──────── PROVIDED DATA ────────

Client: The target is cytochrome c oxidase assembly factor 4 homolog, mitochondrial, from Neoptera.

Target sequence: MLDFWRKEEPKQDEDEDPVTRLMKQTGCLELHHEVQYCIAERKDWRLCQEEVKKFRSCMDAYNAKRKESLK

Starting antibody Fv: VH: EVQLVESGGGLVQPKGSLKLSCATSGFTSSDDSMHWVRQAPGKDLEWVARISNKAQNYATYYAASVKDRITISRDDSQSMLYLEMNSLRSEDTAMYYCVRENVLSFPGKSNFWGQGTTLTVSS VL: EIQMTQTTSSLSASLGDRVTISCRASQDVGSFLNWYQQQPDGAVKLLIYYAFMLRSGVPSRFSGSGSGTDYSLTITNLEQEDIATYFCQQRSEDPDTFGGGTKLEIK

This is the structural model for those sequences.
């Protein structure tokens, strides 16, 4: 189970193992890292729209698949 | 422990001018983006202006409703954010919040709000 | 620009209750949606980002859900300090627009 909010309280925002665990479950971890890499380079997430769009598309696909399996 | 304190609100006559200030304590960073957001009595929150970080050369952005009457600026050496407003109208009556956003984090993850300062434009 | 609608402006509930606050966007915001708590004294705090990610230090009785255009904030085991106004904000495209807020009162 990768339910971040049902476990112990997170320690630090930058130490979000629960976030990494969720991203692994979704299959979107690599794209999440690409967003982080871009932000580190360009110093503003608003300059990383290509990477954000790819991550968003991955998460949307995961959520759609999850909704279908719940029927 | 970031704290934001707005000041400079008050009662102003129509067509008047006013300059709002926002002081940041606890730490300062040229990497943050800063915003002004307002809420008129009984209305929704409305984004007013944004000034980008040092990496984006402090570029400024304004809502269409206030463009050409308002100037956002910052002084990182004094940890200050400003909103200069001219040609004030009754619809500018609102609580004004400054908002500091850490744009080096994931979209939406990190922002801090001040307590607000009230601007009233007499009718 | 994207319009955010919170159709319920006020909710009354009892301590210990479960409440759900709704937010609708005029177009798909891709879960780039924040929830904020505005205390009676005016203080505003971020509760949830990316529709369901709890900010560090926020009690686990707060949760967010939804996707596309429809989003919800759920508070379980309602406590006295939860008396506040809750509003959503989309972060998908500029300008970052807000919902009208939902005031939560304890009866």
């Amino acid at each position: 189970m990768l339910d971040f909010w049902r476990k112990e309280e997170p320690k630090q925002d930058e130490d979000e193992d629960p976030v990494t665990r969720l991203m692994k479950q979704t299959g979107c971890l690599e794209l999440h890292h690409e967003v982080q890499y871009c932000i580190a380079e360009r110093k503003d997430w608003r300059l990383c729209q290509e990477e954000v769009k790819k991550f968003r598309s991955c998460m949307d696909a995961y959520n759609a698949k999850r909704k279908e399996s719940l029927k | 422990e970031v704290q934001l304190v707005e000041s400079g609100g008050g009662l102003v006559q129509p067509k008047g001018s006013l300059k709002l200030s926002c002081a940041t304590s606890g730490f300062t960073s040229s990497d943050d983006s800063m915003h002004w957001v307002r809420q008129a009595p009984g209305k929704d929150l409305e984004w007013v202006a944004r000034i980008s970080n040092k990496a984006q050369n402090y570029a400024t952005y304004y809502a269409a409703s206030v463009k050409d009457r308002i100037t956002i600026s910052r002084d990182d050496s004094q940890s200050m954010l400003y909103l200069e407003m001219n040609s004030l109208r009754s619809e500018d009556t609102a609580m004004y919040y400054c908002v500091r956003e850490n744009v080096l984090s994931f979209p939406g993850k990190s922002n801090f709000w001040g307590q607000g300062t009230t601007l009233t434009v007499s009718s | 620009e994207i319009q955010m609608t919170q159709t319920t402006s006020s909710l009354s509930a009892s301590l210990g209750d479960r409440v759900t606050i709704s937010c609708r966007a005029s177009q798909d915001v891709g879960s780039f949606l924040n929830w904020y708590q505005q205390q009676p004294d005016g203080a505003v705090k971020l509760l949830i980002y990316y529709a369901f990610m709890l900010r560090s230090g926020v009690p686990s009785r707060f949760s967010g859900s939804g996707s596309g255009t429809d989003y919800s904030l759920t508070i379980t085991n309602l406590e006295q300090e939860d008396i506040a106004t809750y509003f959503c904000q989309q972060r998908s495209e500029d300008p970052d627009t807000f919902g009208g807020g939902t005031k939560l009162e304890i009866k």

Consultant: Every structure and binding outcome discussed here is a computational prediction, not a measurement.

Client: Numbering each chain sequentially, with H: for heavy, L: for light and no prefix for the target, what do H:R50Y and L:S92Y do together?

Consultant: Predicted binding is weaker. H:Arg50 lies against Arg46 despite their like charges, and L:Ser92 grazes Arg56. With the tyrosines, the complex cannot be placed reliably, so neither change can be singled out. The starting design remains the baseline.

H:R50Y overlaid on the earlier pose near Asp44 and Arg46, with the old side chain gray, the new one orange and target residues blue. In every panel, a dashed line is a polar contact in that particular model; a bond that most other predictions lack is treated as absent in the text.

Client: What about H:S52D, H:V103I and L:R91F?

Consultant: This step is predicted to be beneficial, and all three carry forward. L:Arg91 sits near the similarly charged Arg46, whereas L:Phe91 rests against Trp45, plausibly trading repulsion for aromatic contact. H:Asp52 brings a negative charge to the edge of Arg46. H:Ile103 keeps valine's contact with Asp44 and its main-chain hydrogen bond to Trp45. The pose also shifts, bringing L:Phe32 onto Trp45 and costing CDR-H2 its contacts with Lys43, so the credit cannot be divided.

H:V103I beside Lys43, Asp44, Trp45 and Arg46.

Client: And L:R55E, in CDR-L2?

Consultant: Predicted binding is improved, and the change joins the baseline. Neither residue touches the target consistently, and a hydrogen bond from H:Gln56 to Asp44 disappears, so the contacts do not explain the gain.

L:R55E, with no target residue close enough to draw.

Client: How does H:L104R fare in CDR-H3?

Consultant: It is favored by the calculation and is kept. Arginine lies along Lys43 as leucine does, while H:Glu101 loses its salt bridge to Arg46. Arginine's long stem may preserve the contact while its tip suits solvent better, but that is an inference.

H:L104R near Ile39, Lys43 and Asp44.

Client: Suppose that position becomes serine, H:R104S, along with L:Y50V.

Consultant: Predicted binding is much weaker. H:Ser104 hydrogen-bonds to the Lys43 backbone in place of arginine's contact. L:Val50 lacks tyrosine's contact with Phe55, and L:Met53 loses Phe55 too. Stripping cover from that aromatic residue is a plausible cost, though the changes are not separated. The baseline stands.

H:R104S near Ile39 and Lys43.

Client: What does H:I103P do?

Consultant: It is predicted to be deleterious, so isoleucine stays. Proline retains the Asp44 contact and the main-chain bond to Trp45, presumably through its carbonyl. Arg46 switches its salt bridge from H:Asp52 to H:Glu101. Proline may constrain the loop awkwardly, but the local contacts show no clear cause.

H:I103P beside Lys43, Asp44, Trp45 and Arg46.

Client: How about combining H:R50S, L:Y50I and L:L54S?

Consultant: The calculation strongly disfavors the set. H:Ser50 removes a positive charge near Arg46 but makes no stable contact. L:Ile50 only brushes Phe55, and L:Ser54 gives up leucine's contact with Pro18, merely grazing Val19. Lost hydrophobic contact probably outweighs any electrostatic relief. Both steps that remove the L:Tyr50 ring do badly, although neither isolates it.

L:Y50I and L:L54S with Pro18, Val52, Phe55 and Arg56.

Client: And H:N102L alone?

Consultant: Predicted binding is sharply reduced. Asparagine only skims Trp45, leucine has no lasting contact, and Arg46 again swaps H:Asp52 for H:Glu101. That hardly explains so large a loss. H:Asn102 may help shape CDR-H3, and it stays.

────────

EXERCISE REQUIREMENTS
Each line from the one that holds "Client: What does H:I103P do?" to the end of the records above should be transcribed exactly, both ends included.

RESPONSE TO THIS EXERCISE
Client: What does H:I103P do?

Consultant: It is predicted to be deleterious, so isoleucine stays. Proline retains the Asp44 contact and the main-chain bond to Trp45, presumably through its carbonyl. Arg46 switches its salt bridge from H:Asp52 to H:Glu101. Proline may constrain the loop awkwardly, but the local contacts show no clear cause.

H:I103P beside Lys43, Asp44, Trp45 and Arg46.

Client: How about combining H:R50S, L:Y50I and L:L54S?

Consultant: The calculation strongly disfavors the set. H:Ser50 removes a positive charge near Arg46 but makes no stable contact. L:Ile50 only brushes Phe55, and L:Ser54 gives up leucine's contact with Pro18, merely grazing Val19. Lost hydrophobic contact probably outweighs any electrostatic relief. Both steps that remove the L:Tyr50 ring do badly, although neither isolates it.

L:Y50I and L:L54S with Pro18, Val52, Phe55 and Arg56.

Client: And H:N102L alone?

Consultant: Predicted binding is sharply reduced. Asparagine only skims Trp45, leucine has no lasting contact, and Arg46 again swaps H:Asp52 for H:Glu101. That hardly explains so large a loss. H:Asn102 may help shape CDR-H3, and it stays.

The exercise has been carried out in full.